One of the most renowned gay fiction writers of contemporary Ireland, Keith Ridgway emerged in the 1990s as a powerful and innovative literary voice concerned with the rapid changes taking place in Irish society due to the economic boom and liberal discourses of the Celtic Tiger years. Published in the early 2000s, “Angelo” (2001) and The Parts (2003) foreground the class oppression and social divides of liberal Ireland. My reading of Ridgway’s works is informed by Robin Patric Clair’s formulation of silence as embedded in language, as “creating and re-creating our social realities” through the “organizing” of knowledge (Organizing Silence, 1998: 21). In particular, this study tackles the moral and cultural implications of the social silencing of male prostitution, as represented in Ridgway’s accounts of gay life and the rent boy trade in 1990s and early 2000s Dublin. My talk will thus address how, at the time, public attention on male prostitution was not only scarce, but also painfully displaced from the destitution that most rent boys experienced. The harsh realities of prostitution remained occluded by a liberal discourse that nonetheless created a new icon of gay identity –of an urban, middle-class and consumerist lifestyle– to celebrate national progress, while silencing the increasing economic disparities of the era. In “Angelo” and The Parts, Ridgway challenges the liberal stereotype of gay identity, offering intersectional approaches to gay life in Dublin, reaching into the underworld of male prostitution.
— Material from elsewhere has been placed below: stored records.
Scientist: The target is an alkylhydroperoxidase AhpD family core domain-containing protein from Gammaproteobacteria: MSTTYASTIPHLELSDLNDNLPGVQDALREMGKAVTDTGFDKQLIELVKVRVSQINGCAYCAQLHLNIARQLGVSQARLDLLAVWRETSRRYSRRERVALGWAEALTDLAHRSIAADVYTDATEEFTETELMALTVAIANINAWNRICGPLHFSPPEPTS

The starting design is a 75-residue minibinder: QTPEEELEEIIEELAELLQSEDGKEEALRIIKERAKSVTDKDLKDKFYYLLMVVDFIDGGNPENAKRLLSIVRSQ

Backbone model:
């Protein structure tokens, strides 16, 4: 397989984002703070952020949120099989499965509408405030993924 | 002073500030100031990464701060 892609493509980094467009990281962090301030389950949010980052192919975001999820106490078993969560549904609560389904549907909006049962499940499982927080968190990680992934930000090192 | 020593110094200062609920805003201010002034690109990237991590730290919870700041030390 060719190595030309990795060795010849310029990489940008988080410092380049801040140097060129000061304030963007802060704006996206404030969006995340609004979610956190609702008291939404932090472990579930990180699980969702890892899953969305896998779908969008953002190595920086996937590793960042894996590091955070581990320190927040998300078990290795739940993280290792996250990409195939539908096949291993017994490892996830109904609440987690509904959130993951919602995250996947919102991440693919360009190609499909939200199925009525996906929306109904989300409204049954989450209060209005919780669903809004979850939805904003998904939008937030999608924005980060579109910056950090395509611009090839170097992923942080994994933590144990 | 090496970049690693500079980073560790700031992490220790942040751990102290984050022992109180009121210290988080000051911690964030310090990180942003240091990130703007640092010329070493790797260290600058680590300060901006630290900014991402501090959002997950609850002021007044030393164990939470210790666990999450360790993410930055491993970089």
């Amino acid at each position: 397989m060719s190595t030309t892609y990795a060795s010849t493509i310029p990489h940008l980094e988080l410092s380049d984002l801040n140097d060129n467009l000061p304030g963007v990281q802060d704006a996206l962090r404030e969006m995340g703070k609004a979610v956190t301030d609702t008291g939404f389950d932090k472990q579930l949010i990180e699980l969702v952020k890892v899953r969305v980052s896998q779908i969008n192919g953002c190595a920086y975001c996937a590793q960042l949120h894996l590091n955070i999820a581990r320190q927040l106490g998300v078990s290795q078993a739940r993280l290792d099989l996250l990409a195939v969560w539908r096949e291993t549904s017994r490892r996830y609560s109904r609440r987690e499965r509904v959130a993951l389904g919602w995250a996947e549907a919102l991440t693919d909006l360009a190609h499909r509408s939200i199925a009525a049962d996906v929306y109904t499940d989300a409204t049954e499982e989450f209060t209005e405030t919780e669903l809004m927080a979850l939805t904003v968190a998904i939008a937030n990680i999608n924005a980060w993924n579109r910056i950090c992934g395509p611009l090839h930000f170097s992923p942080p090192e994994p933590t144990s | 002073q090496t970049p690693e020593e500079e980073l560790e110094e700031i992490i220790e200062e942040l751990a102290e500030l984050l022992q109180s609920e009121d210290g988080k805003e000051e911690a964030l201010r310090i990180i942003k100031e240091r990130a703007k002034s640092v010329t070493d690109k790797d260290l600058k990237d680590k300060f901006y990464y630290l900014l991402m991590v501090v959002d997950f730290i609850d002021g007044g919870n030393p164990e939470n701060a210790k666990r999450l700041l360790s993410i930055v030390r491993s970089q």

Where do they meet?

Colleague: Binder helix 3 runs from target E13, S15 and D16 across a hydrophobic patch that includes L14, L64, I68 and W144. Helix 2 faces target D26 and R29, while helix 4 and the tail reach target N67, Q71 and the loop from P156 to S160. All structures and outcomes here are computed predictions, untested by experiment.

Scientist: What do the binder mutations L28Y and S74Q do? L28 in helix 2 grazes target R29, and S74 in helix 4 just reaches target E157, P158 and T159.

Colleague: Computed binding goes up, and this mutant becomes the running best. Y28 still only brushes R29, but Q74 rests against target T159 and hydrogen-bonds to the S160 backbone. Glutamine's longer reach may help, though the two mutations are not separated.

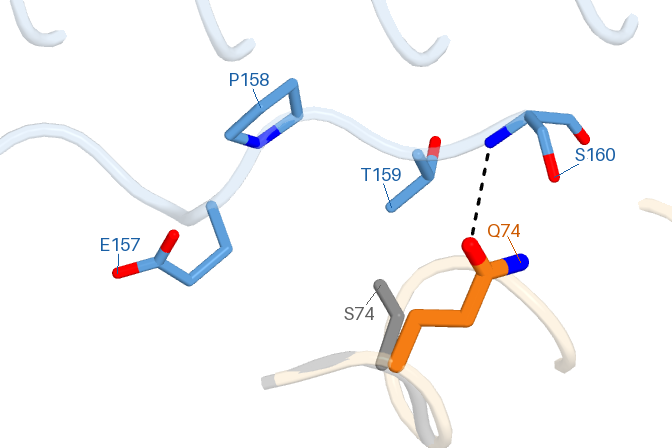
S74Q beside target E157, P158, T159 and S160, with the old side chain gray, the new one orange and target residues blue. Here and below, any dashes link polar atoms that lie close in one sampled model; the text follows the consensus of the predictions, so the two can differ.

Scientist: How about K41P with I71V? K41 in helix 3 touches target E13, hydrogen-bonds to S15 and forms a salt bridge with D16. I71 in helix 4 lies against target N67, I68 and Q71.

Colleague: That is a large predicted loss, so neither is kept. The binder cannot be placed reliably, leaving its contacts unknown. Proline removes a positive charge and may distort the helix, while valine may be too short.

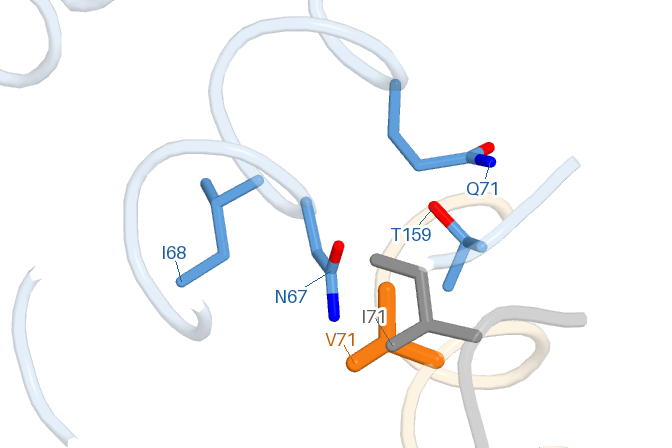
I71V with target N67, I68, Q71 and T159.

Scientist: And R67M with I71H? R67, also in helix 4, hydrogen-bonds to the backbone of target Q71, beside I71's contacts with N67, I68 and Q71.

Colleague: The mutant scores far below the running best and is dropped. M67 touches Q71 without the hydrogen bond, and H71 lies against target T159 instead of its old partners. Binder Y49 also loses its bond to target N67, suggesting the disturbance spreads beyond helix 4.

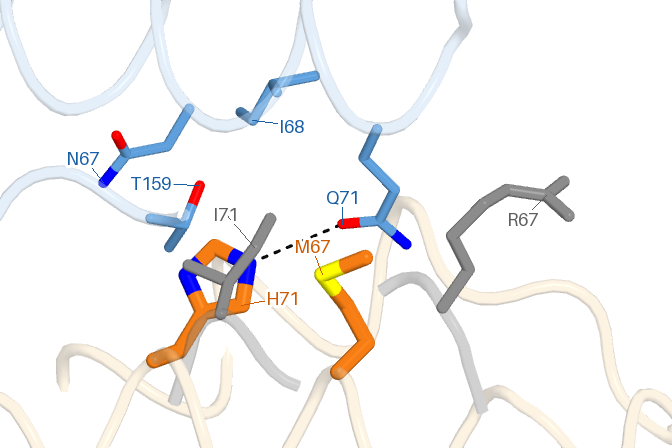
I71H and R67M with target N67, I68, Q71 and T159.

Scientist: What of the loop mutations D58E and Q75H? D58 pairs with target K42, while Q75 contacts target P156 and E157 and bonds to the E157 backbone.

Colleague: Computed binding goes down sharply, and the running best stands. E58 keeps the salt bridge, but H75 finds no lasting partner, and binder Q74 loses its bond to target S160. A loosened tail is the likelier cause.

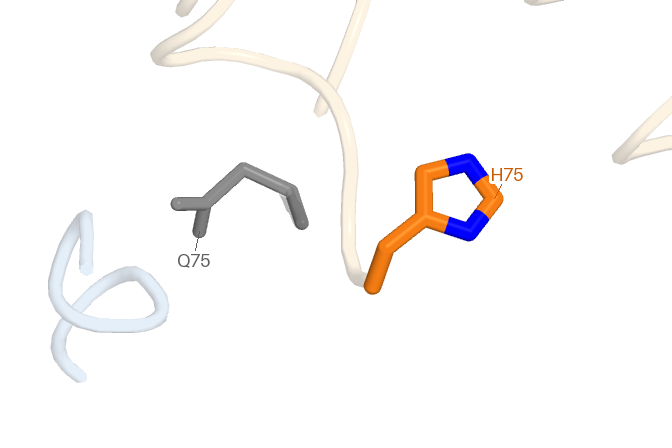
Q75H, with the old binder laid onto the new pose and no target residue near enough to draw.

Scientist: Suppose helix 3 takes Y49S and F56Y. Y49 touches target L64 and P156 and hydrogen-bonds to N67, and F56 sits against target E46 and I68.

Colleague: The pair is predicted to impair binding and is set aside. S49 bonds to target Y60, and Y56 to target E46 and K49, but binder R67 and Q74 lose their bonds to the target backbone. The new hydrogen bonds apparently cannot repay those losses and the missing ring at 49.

In this way, Ridgway exposes the reader to a hidden world of violence and oppression, dramatising at the same time the effects of the social silencing of prostitution. This paper is part of a larger project, led by Professor Teresa Caneda at the University of Vigo, entitled “Inconvenient Truths: Cultural Practices of Silence in Contemporary Irish Fiction”. This project is funded by the Spanish Agency for Research and the European Regional Development Fund.

Bio note:

José Carregal-Romero obtained his PhD from the University of Vigo (Spain) in 2016, with a dissertation on Colm Tóibín’s fiction, which received the Inés Praga Terente Award by the Spanish Association of Irish Studies (AEDEI).He is now in receipt of a post-doctoral fellowship awarded by the Autonomous Government of Galicia, Spain (Axudas posdoutorais 2017), and is conducting part of his research at University College Dublin and University College Cork. He is currently writing a monograph on lesbian and gay identities in the fiction of contemporary Ireland. His publications include articles in journals such as Irish University Review, Critique: Studies in Contemporary Fiction and Etudes Irlandaises.